After improving the toolkit and learning how to best support people using it, it is expected for release and publishing in mid-2022.

Training Congolese women in financial capabilities has reduced GBV

Image
Members of a women's group deposit money into a shared savings box. Photo: C. de Bode/CGIAR
Photo: CGIAR/C. de Bode

In 2017, Dr Bullock obtained funding to work with local women and vulnerable groups to empower women, improve their financial capabilities and to change gender norms to reduce GBV.

“Their ability to earn and manage economic resources is important to women’s empowerment and independence,” says Dr Bullock.

The pilot program worked for one year with 30 women who had been sexually assaulted. The program incorporated activities to address those behaviours in the household that could prevent women from benefitting from the cash transfers and technical training, which included livestock breeding and business development planning.

Women formed groups that still exist today. The groups were important for expanding their social networks, to motivate savings and to build confidence through peer-to-peer learning. A local facilitator, who was a champion for the women, was critical to the success of the project.

“She met with the groups each week but was on call any time for women in need, and even brought ‘good husbands’ to counsel those husbands who took their wives’ project assets, for example.”

Many NGOs in South Kivu work with women to increase their awareness of their rights and to improve adult literacy. Meanwhile, as in many other sub-Saharan African contexts, men engage more frequently in agricultural extension activities where possible. Strategically engaging both women and men from the same household is seldom a project aim.

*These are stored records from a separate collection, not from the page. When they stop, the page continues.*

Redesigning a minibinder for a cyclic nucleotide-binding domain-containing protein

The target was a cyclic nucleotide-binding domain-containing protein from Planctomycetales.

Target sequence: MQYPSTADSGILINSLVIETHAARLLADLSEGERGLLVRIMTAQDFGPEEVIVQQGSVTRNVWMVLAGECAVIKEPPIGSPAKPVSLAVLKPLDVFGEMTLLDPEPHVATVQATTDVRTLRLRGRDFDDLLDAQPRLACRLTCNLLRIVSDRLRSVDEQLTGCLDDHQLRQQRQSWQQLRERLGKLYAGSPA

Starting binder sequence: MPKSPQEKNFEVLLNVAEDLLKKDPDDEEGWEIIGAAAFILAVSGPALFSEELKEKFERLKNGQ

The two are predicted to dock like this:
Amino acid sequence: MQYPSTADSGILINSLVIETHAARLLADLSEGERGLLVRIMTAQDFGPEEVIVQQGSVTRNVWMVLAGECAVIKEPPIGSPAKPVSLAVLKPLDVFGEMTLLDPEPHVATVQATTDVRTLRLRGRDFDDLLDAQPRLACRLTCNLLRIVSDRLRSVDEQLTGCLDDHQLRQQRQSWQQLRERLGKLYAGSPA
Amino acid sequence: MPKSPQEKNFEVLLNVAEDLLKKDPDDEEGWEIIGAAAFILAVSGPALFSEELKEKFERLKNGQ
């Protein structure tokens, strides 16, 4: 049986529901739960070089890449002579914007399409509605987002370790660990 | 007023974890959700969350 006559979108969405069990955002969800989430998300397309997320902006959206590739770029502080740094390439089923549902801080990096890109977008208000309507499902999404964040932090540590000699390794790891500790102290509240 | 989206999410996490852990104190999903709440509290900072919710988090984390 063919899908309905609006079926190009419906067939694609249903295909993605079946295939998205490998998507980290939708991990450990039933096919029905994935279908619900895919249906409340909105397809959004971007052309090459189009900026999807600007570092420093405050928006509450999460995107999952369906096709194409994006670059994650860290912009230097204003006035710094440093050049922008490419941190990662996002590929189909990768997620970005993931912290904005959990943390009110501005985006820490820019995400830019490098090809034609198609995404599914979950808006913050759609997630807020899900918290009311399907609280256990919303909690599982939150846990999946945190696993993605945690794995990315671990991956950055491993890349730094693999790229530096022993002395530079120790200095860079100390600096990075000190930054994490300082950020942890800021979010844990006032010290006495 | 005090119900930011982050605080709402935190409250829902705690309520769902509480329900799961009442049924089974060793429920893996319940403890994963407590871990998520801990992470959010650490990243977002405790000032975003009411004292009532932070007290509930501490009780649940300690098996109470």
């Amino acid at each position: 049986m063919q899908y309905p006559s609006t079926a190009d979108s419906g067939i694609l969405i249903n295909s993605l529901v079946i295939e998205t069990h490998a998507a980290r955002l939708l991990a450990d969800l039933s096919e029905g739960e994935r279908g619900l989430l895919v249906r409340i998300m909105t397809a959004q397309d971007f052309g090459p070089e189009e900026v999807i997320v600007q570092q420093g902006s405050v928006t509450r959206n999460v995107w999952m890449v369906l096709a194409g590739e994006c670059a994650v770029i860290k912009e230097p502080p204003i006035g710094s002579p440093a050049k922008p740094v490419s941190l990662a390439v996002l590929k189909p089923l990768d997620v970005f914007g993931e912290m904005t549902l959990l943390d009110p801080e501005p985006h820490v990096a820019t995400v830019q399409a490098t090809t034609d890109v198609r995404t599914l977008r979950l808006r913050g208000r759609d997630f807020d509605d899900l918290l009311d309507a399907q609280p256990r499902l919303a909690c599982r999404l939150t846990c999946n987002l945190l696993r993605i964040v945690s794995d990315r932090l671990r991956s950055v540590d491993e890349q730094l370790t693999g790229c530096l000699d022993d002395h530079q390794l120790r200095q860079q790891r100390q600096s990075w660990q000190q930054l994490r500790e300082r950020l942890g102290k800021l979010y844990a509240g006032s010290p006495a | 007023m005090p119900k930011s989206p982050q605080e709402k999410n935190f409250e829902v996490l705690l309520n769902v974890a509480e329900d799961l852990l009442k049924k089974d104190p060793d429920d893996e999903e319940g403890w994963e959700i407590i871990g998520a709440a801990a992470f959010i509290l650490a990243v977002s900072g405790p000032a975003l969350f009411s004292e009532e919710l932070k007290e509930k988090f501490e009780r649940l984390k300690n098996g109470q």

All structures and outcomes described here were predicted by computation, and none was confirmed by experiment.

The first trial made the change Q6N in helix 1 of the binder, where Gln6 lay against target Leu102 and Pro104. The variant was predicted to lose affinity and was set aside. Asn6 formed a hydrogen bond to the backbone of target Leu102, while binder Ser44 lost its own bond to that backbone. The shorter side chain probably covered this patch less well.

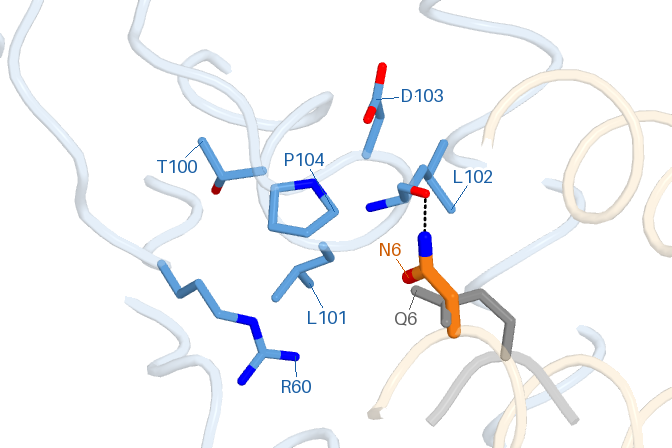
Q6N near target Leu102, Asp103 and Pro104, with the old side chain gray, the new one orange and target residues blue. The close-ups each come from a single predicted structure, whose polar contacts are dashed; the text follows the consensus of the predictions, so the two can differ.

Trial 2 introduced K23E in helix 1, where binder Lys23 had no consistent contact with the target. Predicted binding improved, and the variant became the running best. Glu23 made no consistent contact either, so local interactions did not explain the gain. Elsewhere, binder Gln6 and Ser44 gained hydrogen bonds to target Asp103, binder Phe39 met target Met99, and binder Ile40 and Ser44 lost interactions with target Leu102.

Asking when women want to involve men is critical for success

As part of the goal to change gender norms, men were trained in how to better support women in their households, businesses and saving groups. Joint training session topics with men in households included how to negotiate disagreements, provide mutual support for each other and plan financial matters.

“It is important to engage men since it can make a positive change in our community,” said a woman in Mushinga during Dr Bullock’s study.

Qualitative methods were used to solicit women and men’s perceptions of behaviour change impacts. Responses demonstrate men’s increased support for women’s financial activities.

According to Dr Bullock, who currently works at the CGIAR International Livestock Research Institute (ILRI), important factors in the small pilot’s success were:

  • ensuring safe spaces for discussions and to schedule time for feedback processes that can support iterative research for development approaches
  • trying different training modalities that may work with women and men separately and/or together—and consult the women about how and when to engage the men
  • preparing to try different methods—for example, with people who can’t read or write
  • incorporating and listening to local champions who can provide immediate support to project participants
  • sensitize the research team about GBV and informed consent issues
  • allow for flexibility, change and responding to participants’ needs.

Ensuring that project participants will benefit requires a holistic and relational approach to strengthen the agency and capabilities of participants.

In many cases, she says, “we might forget that we’re working with individuals that are part of a household, a family network. Often, the actions taken with an individual don’t stop there. It’s really important to think about these relationships that can support or hinder a project’s intended outcomes.”